Name: a human-readable name
Description: an optional more lengthy explanation of the purpose of the mock
CORS: when set to Auto and there are CORS headers in the request, MockMotor generates the response CORS headers automatically.

Creating a New Mock Service

Creating a New Empty Mock Service

To create a new empty mock service, click on Add Service on the Services page:

Populate the service name and optionally description.

You don't have to fill in the port numbers. MockMotor selects the next available pair on saving.

Click Save.

MockMotor assigned a pair of ports to the new service and opened them.

The newly created empty service won’t have any reactions defined yet. You’ll have to add them manually.

Creating a New Mock Service from WSDL

You can create a new SOAP mock service in an environment by importing its WSDL.

Click on Import from WSDL on the Services page:

Select WSDL from the disk and click Import:

The current version of MockMotor doesn't support the loading of WSDL from the network. Please download WSDL to your local disk before importing it.

A new mock service is created, and its properties are pre-populated.

Update these properties if required and click Save:

MockMotor creates a single reaction for each operation from the provided WSDL. These reactions are configured to return a SOAP Fault. The generation of schema-valid responses is planned for future releases.

You should update the payload, response status and the delay for the operations you need to mock.

Creating a New Mock Service from OpenAPI (aka Swagger)

You can create a new REST mock service by importing an OpenAPI file.

Click on “Import from OpenAPI” on the Services page:

Select an OpenAPI file from the disk and click Import:

MockMotor creates a new REST mock service:

Every operation in OpenAPI is recorded as a reaction, with a dummy response payload and HTTP status 500. The generation of JSON schema-valid responses is planned for future versions.

You have to provide the payload, HTTP status and the delay for responses you need to mock:

Cloning Mock Service to Another Environment

A service can be cloned to another environment.

Click on the Clone to Environment button on the Service page.

Select the target environment and click Clone:

The new cloned service gets the new set of ports:

MockMotor also tries to clone all the account properties that are used in the service reactions.

Transferring Mock Service to Another Instance

When you need to transfer a service that works well in on MockMotor instance to another (for example, SFT to PTE), you can export it as a ZIP file from one instance and then import it to another.

Exporting Mock Service to ZIP

To export a service, click the Export as ZIP button on the Service page.

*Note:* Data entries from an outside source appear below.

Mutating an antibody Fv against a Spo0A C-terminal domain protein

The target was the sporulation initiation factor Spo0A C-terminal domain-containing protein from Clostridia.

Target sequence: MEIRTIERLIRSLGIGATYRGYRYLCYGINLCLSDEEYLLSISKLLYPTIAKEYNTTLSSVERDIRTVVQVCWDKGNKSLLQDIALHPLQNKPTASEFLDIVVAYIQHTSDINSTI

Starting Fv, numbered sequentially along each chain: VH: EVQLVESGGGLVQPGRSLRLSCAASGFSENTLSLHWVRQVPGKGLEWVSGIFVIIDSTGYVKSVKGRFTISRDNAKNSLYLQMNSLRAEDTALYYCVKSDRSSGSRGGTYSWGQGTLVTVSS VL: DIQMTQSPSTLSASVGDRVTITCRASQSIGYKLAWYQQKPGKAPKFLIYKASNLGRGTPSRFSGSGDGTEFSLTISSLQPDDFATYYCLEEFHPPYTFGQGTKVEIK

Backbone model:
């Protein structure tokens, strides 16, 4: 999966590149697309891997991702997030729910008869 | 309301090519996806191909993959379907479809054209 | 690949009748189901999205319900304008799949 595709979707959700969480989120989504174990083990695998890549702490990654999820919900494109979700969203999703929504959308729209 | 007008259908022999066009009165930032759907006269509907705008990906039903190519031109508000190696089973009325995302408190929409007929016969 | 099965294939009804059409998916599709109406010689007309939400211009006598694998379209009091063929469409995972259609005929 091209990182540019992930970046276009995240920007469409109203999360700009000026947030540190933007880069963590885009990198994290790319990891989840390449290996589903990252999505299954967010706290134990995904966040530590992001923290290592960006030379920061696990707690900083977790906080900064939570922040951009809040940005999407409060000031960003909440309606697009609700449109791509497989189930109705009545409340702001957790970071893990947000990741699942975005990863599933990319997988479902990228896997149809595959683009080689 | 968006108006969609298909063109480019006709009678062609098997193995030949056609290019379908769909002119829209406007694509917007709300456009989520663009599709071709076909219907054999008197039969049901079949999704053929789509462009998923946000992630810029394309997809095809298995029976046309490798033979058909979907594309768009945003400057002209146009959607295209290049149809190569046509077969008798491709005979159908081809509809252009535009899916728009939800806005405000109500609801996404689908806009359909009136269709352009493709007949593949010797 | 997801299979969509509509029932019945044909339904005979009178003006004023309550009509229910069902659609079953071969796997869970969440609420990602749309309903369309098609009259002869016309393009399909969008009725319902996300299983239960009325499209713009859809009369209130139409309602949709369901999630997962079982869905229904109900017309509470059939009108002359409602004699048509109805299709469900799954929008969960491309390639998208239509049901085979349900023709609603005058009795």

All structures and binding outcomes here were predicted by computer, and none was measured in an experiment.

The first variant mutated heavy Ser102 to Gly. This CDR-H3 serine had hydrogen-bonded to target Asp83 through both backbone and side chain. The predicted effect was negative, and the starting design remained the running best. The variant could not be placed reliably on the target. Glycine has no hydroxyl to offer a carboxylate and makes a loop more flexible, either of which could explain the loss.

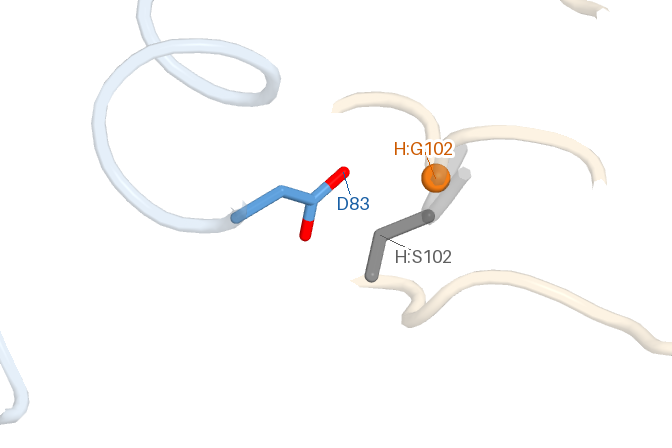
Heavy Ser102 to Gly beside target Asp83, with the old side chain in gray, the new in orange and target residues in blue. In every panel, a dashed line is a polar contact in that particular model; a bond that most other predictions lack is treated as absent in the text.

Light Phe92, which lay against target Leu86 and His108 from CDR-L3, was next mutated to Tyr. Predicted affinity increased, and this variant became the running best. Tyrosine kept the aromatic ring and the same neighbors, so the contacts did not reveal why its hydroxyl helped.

Save the ZIP file from the download dialog.

Importing Mock Service from ZIP

The previously exported service can be imported into another MockMotor installation.

To import a service, go to the Service page and click Import from ZIP:

Select the previously exported file and click Import:

The service is imported, and you’ll be redirected to the new Service page where you can modify its properties.

Note that MockMotor assigns a new pair of port numbers to the service.